Danilo Lavieri e Thiago Ferri Do UOL, em São Paulo Silvia Izquierdo/Getty Images

É provável que o torcedor palmeirense não acreditasse, em outubro de 2020, que o Palmeiras seria campeão da Copa Libertadores. Mas a derrota para o Coritiba no dia 14 daquele mês, em pleno Allianz Parque, foi o sinal para que a diretoria mudasse o comando técnico. O resultado foi uma arrancada até a taça, levantada ontem (30), no Maracanã, diante do Santos, com a vitória por 1 a 0 com gol de Breno Lopes.

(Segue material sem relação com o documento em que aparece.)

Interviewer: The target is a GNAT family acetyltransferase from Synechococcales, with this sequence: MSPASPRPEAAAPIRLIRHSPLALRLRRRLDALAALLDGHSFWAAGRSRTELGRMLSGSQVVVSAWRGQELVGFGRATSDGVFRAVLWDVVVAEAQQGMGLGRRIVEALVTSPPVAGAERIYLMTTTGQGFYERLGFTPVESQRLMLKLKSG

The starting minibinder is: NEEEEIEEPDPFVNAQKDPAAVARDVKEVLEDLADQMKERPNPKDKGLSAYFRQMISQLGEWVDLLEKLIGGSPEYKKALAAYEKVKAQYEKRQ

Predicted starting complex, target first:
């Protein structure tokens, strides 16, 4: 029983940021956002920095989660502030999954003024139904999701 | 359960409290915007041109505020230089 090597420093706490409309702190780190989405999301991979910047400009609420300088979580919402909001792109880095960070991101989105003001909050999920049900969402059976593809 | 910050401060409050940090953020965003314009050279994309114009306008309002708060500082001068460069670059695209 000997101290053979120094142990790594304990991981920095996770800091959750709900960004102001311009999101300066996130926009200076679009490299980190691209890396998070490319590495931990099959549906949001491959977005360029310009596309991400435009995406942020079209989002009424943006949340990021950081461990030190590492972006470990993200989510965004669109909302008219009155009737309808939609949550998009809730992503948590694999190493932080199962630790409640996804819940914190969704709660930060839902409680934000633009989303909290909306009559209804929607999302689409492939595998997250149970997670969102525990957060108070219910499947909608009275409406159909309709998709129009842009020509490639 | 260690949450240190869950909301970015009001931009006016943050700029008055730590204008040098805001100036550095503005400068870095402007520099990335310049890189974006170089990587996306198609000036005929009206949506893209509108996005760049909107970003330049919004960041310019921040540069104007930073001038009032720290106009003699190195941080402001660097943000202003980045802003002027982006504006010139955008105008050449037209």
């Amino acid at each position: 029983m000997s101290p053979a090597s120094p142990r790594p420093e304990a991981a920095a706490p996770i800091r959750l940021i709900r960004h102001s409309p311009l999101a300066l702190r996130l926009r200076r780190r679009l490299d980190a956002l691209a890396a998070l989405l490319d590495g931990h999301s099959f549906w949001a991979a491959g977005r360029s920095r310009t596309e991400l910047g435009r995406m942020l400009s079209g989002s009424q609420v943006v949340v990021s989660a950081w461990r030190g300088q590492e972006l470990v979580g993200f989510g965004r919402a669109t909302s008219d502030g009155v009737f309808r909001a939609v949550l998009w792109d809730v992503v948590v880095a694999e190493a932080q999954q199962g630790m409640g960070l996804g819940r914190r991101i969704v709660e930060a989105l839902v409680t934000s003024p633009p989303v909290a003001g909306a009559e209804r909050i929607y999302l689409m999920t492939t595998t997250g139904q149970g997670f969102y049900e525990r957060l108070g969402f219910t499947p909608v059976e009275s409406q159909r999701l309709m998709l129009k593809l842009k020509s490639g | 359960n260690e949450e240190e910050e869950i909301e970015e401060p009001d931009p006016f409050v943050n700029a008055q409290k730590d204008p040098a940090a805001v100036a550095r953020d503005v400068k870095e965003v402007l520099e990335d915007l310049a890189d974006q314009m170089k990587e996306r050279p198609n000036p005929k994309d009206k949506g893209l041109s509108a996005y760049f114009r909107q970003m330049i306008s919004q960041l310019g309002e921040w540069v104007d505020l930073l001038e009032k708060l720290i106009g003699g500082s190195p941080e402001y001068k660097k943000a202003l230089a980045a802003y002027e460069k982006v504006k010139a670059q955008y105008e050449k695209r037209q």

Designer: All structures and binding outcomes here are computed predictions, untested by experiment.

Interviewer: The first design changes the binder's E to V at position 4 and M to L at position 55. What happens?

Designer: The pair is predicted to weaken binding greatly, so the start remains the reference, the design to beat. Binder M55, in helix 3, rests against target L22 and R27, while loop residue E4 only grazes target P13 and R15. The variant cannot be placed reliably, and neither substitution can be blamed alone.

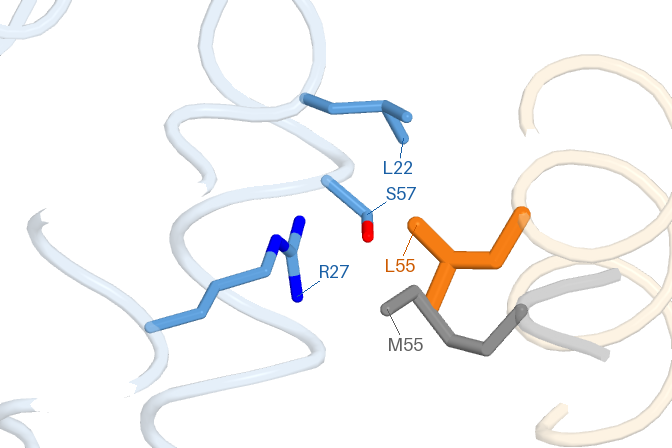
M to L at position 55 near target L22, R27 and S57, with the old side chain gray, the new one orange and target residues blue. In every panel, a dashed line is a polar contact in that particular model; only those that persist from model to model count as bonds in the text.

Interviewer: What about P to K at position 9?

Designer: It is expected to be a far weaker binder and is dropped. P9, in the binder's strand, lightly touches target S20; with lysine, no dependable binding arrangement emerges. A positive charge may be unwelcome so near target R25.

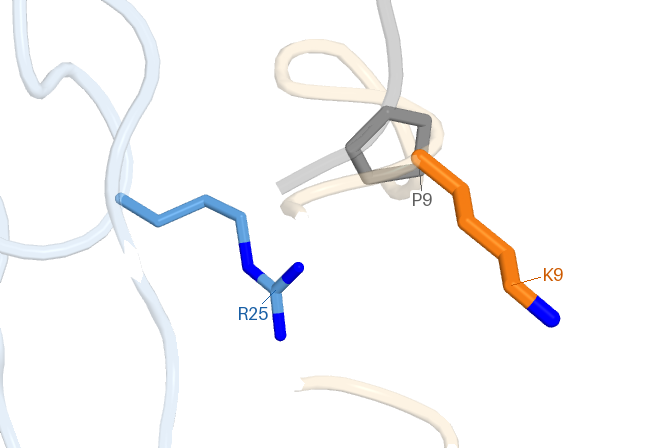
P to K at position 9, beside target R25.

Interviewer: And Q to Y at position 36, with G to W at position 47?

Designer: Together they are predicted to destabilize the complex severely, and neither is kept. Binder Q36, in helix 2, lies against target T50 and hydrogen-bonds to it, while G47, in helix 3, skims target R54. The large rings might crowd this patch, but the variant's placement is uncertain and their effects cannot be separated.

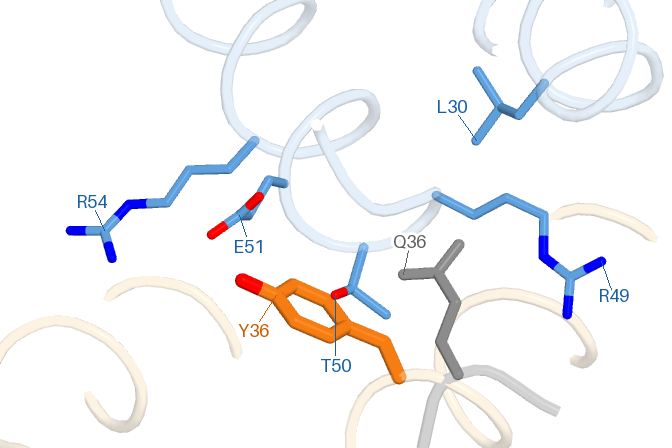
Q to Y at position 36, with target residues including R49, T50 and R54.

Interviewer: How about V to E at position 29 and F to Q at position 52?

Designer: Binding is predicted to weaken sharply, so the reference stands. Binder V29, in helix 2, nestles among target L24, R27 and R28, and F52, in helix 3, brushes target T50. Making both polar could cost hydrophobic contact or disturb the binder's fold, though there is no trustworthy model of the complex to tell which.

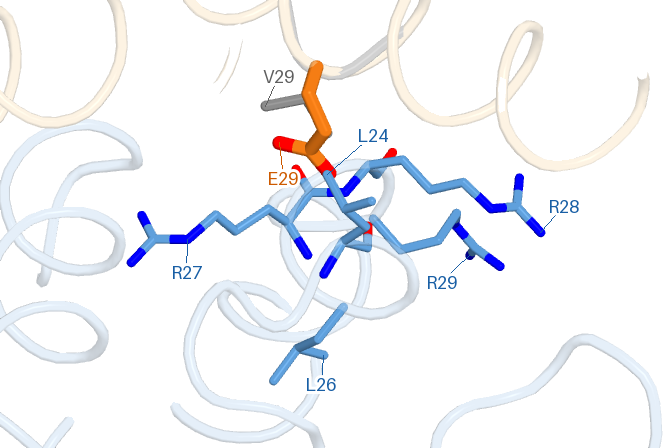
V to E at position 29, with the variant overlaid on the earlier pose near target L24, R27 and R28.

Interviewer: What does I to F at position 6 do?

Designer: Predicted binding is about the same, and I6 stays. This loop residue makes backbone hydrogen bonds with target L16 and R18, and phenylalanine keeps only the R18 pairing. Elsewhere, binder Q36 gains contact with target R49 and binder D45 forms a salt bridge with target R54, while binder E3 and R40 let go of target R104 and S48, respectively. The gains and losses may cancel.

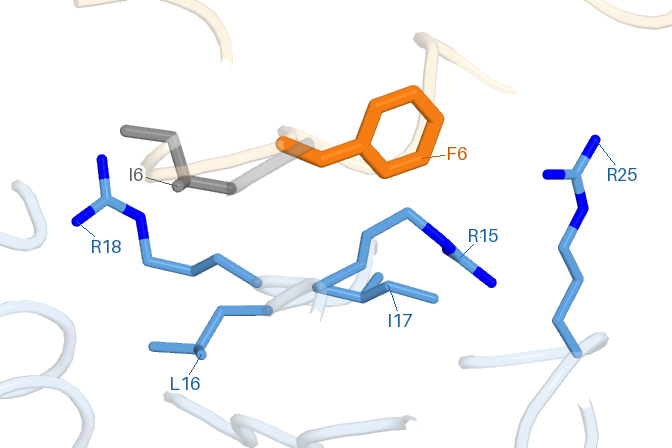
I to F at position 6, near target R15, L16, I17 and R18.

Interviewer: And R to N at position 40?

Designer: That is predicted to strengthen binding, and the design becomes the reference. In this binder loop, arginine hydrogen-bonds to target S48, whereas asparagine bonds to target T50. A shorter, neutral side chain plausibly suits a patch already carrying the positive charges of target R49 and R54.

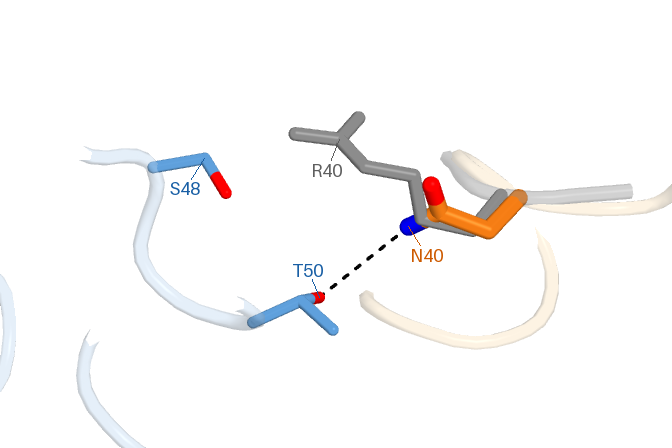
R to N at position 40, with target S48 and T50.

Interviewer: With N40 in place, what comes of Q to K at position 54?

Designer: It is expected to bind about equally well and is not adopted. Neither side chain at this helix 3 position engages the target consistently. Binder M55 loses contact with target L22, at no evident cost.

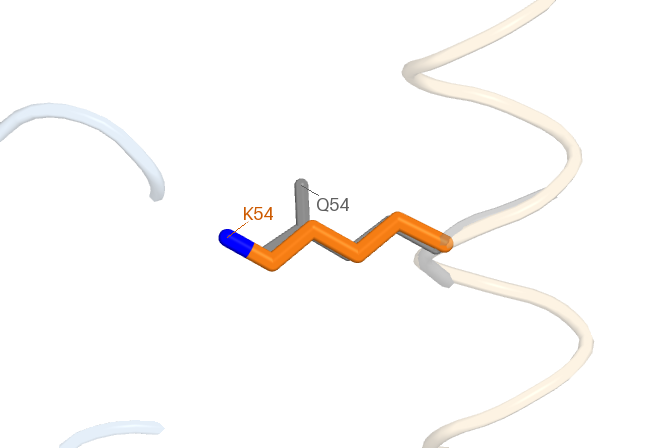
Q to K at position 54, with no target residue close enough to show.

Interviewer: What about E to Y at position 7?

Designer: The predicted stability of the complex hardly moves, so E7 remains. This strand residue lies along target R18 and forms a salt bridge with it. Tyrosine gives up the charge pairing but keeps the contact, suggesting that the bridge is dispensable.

Com a saída de Vanderlei Luxemburgo e a chegada de Abel Ferreira, o Alviverde viu os garotos que já tinham chances se tornarem donos de suas posições. Viu atletas que estavam prestes a serem negociados crescerem de produção. Viu os que eram xingados escreverem seu nome na história do clube para sempre.

Voltando para aquele outubro, o torcedor já dava como perdida a chance de finalmente alcançar o bicampeonato continental que já havia batido na trave há 21 anos. A equipe jogava mal e parecia ser necessária (outra) reformulação no elenco. Mas com o técnico português, a reviravolta fez chegar ao ápice um projeto que buscou de forma incessante o sucesso na América do Sul.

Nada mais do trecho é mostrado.